Rozdział 4. Dobry moment.

2K 112 370
                                    


Odgłos teleportacji przerwał bezsensowną kłótnię zebranych. Harry i Ron puścili się biegiem w stronę Hermiony, która zgięła się, opierając ręce na kolanach i zaczęła wymiotować. Teleportacja w takim stanie ją wykończyła, ale musiała zebrać wszystkie siły w sobie, że spotkać się z przyjaciółmi i upewnić się, że nic im się nie stało. Świat mocno wirował jej przed oczami i miała trudności ze złapaniem oddechu. Ron delikatnie poklepywał ją po plecach, uspokajającym gestem, chociaż nie miał pojęcia, że to jej wcale nie pomagało.

– Miałaś rację – powiedział Harry, pomagając jej wstać, gdy skończyła. – Przepraszam, że cię nie posłuchałem.
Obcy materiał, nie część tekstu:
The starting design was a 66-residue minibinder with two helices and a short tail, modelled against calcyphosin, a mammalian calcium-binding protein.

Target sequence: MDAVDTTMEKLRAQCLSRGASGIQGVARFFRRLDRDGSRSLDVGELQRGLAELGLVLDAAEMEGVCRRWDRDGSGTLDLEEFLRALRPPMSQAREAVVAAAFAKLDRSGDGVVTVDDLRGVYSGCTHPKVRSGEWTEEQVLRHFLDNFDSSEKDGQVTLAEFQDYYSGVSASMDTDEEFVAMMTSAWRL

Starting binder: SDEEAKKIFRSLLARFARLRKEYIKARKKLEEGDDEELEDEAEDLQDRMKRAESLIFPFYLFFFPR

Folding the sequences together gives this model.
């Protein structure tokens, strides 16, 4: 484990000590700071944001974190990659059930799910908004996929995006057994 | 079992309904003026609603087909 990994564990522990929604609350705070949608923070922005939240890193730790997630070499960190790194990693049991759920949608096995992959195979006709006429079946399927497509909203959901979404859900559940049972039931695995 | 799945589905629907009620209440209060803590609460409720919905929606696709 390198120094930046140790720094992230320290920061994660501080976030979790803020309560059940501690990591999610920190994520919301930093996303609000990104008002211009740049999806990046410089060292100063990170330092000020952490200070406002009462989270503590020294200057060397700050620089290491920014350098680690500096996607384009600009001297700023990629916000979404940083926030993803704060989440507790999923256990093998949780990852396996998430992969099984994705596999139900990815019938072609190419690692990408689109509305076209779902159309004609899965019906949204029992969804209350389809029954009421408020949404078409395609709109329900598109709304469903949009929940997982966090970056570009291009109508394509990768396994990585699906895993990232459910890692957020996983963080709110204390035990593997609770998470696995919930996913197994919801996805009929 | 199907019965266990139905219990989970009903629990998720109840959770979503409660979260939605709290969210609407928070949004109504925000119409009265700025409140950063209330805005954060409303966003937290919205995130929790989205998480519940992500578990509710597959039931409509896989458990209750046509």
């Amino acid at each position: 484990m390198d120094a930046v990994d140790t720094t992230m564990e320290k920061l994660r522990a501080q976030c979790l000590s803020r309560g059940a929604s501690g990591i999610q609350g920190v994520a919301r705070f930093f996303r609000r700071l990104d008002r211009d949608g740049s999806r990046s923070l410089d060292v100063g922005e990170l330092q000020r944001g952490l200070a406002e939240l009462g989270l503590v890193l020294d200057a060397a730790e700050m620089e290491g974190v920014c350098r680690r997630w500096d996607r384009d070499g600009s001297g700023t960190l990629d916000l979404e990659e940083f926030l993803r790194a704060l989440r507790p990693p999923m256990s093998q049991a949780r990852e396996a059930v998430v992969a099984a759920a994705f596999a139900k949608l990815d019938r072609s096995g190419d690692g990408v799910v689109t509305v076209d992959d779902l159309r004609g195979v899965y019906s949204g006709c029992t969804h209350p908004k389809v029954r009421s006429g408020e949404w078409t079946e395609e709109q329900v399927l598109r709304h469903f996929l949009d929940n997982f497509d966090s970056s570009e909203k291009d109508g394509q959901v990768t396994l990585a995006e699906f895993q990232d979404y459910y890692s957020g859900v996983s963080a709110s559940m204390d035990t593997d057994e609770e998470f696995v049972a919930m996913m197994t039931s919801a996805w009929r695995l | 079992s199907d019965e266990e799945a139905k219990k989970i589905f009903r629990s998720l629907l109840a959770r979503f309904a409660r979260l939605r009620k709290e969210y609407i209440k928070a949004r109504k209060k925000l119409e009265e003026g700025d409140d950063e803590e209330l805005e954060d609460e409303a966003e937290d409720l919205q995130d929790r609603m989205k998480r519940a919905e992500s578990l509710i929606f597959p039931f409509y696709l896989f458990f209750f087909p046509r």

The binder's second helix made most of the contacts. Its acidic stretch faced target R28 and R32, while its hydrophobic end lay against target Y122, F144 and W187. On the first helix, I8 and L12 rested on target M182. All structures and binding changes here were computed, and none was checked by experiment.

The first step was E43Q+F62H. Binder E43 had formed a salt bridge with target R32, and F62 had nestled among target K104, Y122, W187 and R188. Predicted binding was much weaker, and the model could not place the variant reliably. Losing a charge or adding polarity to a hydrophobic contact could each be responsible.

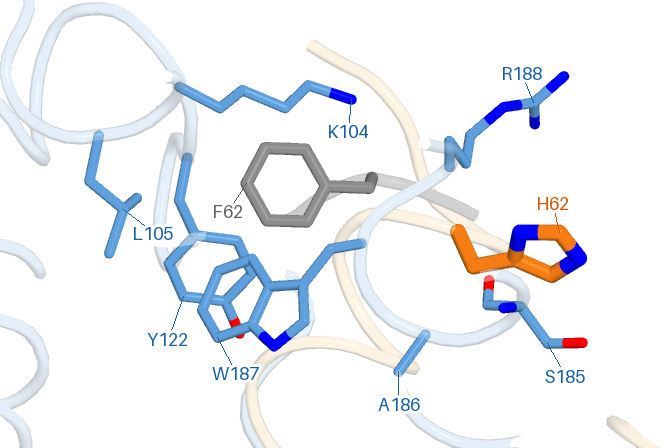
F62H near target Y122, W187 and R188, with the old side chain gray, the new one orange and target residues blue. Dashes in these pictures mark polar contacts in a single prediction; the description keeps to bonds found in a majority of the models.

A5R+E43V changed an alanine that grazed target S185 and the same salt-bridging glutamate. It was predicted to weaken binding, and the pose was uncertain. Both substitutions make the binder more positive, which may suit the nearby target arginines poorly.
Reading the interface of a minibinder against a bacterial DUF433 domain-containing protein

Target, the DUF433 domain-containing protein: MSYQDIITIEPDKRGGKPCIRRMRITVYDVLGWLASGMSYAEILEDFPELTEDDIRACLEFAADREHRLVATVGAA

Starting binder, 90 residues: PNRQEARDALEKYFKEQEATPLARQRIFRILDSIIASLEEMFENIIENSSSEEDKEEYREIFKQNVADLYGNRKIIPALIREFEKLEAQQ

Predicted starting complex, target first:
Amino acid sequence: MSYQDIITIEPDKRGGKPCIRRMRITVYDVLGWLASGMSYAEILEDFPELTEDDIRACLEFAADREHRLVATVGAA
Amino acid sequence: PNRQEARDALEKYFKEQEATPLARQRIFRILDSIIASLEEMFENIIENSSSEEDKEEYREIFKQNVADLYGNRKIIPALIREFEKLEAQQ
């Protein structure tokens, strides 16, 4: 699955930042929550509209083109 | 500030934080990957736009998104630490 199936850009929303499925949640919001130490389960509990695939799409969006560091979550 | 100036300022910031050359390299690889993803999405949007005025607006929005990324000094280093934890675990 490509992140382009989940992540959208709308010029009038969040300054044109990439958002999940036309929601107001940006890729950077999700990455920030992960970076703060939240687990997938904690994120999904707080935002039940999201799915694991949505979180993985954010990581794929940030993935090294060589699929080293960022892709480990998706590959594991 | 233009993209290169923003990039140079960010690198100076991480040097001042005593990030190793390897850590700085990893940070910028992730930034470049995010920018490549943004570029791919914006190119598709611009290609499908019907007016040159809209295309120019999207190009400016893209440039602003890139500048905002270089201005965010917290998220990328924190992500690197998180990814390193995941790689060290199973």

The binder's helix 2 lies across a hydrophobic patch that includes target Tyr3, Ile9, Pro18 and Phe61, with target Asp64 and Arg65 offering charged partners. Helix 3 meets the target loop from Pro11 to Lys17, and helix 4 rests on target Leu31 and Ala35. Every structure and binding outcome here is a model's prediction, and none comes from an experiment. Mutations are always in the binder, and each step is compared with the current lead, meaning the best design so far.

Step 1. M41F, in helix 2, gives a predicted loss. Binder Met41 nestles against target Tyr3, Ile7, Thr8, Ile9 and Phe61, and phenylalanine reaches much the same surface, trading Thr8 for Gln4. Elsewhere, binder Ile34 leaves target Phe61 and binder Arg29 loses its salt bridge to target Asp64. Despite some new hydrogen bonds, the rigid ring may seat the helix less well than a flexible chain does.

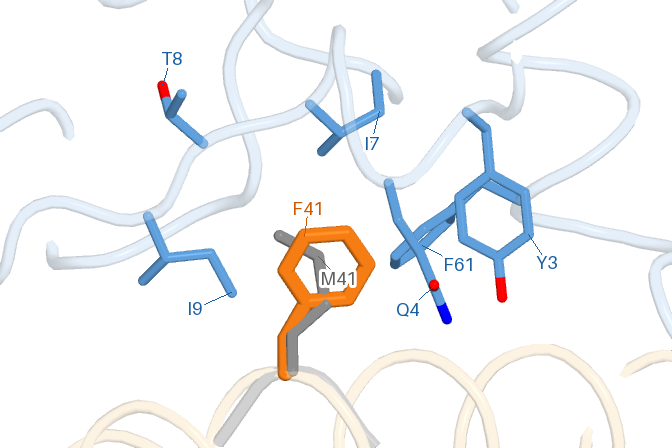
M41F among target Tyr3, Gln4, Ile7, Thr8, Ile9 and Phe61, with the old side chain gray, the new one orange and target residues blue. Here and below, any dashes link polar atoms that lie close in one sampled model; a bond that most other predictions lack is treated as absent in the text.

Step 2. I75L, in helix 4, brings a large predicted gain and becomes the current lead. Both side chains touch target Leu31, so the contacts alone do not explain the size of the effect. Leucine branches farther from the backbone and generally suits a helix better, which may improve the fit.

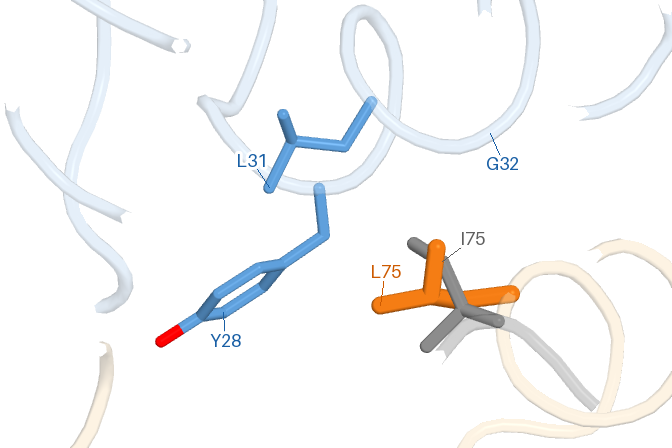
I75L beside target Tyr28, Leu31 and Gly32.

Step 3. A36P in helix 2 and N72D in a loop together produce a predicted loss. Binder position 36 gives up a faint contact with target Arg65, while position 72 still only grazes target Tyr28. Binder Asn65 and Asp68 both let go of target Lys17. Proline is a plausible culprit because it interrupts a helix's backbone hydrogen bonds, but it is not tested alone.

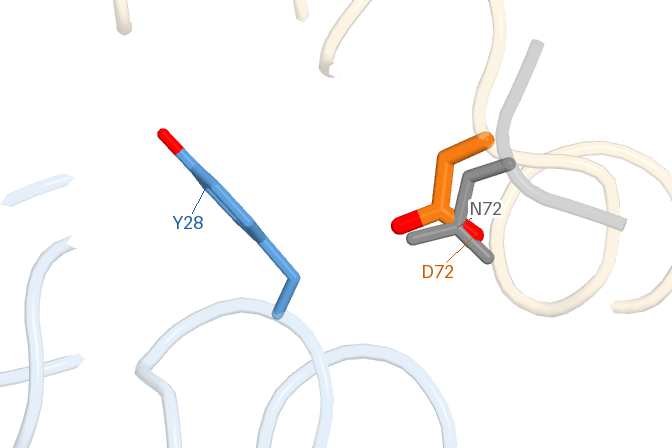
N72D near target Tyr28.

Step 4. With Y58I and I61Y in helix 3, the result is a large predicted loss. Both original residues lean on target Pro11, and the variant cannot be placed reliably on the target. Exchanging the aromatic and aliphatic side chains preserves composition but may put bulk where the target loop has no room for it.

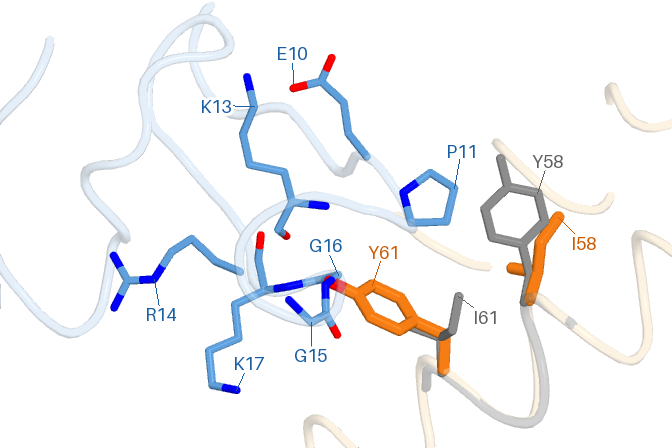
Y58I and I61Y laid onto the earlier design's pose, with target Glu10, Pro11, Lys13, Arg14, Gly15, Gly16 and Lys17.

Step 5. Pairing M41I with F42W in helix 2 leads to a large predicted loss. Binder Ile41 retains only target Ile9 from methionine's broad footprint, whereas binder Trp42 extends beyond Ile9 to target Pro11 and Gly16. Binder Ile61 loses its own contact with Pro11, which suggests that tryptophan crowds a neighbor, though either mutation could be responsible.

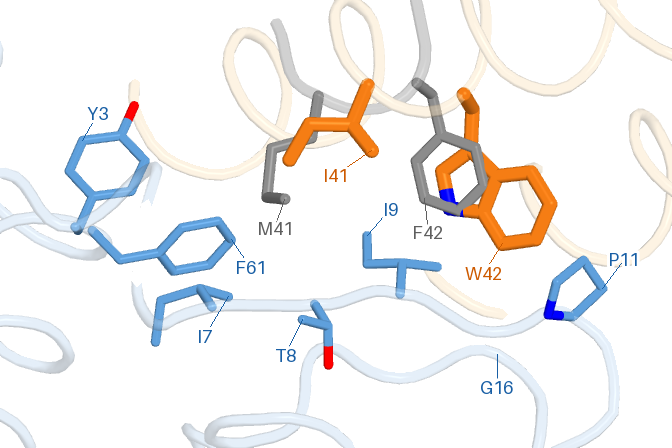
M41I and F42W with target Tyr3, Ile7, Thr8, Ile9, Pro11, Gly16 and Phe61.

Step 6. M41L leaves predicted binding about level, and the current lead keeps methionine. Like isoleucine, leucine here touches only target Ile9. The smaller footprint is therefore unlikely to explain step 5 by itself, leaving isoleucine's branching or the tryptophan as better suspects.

– Najważniejsze, że jesteśmy cali i zdrowi – dodał Ron, chcąc w ten sposób rozluźnić atmosferę, jednak zamilkł, gdy spotkał zabójcze oczy Hermiony przewiercające go na wylot.

– Zginęli ludzie – burknęła. – Ale to nie jest czas na rozmowę na ten temat. Wracajmy do domu – jęknęła po chwili, ocierając usta. – Aktywujcie tego międzynarodowego świstoklika. Tu nie jest bezpiecznie – dodała, rozglądając się czujnie po ciemnej polanie, tak jakby się obawiała, że w tej ciemności czai się zło.

***

Od dnia ataku w czasie Mistrzostw Świata minęły cztery długie miesiące. Zginęły wtedy łącznie dwadzieścia cztery osoby, trzy kobiety mugolskiego pochodzenia oraz dwudziestu jeden czarodziejów różnych narodowości. Aurorzy próbowali wszystkich sposobów, ale nie udało im się odnaleźć osób odpowiedzialnych za atak. Nikt jednak nie zamierzał się poddawać. Powołano międzynarodowy trybunał, który miał osądzić morderców, zaraz po ich złapaniu.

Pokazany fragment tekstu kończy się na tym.